Pepe subió tomando mayores recaudos que un francotirador en Irak. Pero no fueron suficientes. Apenas se asomó un par de centímetros sobre el techo, algo se le vino encima ruidosamente. No alcanzó a disparar, simplemente se cayó hacia atrás, asestándome un fuerte cabezazo y quedando enganchado nuevamente del tobillo derecho, entre ayes y lastimeras voces de pánico. Lo desenganché y lo ayudé a ingresar de nuevo a su casa. El bicho taladro nos parecía entonces la más vistosa de las aves canoras.
-¿Querés que la llame a Barbie para que te haga reiki otra vez?
-Andá a la concha de tu madre.
-¿Qué había en el techo?
-Un lagarto overo, pelotudo, qué va a haber…

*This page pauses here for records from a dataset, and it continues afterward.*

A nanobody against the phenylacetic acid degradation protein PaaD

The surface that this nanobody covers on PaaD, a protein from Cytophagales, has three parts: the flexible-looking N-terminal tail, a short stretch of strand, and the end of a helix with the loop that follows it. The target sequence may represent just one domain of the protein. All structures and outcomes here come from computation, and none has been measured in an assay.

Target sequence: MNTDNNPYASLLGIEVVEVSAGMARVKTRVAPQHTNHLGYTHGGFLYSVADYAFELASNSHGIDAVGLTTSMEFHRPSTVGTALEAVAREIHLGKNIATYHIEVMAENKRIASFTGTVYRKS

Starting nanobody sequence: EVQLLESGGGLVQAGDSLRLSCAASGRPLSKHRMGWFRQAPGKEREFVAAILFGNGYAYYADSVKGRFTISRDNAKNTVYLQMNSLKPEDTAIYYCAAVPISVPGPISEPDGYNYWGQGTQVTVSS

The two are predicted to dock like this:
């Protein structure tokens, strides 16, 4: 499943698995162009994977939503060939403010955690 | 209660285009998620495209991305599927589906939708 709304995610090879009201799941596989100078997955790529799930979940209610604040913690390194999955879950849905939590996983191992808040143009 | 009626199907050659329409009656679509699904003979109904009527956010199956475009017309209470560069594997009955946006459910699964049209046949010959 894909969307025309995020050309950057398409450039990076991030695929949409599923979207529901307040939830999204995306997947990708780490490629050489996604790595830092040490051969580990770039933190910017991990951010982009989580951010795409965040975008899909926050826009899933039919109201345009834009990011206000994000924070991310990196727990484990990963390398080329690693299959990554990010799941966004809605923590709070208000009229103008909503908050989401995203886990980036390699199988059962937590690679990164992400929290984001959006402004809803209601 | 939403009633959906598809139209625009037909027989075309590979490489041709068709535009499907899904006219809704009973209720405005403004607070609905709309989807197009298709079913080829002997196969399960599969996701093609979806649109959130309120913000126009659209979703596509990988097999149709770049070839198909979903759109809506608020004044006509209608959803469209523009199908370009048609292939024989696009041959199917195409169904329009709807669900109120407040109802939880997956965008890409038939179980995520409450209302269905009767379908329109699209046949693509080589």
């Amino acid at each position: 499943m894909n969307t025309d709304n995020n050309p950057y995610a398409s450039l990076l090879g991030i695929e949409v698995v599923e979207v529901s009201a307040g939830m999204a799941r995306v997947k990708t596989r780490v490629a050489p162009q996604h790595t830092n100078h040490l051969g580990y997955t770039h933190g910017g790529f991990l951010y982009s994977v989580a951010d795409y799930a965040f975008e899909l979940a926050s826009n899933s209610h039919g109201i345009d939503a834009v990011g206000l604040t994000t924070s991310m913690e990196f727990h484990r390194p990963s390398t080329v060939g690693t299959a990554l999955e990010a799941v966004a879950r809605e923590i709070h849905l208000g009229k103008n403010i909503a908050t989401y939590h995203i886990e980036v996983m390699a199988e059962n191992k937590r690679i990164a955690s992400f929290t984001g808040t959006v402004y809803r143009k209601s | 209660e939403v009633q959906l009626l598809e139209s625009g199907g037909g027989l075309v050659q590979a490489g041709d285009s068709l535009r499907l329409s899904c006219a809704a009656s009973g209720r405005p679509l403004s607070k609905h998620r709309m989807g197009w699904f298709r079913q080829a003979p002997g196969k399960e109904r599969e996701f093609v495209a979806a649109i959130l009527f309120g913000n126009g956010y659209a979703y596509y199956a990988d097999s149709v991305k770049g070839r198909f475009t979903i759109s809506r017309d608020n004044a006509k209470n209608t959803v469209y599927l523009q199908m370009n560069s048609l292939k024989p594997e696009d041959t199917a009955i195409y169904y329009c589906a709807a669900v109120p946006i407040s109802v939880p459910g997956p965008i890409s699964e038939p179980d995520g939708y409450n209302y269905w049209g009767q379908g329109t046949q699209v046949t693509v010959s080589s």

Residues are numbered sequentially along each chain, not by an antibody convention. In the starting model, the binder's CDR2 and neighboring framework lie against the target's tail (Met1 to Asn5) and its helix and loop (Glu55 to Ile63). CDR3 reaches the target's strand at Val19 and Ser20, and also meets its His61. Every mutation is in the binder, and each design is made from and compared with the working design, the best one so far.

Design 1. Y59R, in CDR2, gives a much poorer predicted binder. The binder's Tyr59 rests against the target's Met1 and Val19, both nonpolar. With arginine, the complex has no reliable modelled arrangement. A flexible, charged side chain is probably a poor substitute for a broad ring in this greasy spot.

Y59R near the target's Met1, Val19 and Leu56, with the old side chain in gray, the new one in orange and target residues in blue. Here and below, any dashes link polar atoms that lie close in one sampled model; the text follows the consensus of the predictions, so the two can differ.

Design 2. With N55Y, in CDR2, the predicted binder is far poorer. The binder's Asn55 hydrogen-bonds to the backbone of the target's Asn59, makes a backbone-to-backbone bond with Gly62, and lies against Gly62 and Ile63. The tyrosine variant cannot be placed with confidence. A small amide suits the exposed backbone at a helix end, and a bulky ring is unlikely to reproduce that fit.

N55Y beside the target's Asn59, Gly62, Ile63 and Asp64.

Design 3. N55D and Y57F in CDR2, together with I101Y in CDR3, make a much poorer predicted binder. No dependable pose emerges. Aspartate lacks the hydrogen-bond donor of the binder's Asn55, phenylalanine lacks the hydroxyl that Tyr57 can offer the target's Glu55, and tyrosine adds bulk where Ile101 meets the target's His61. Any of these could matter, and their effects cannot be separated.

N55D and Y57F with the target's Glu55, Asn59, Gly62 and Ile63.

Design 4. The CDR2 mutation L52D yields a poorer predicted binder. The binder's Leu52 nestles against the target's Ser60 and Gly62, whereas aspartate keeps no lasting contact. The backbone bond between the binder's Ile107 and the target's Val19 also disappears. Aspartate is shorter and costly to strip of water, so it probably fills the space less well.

Mientras Pepe hacía un inventario de lesiones antiguas y nuevas, mentales y espirituales, lo llamé a Pierín; luego de increparlo por su desaprensión para con los amigos, le conté en detalle los últimos eventos. Se mostró interesado, aunque no preocupado. Más bien lo pillé un par de veces aguantando la risa. Finalmente, y antes de cortarme, dijo:
-Decile a Pepe que para bicho taladro, no hay como el mío. Y vos… me extraña, Cratilo. Un lagarto overo, de noche y arriba del techo… mirá, en un rato voy, así me convidan de lo que están tomando.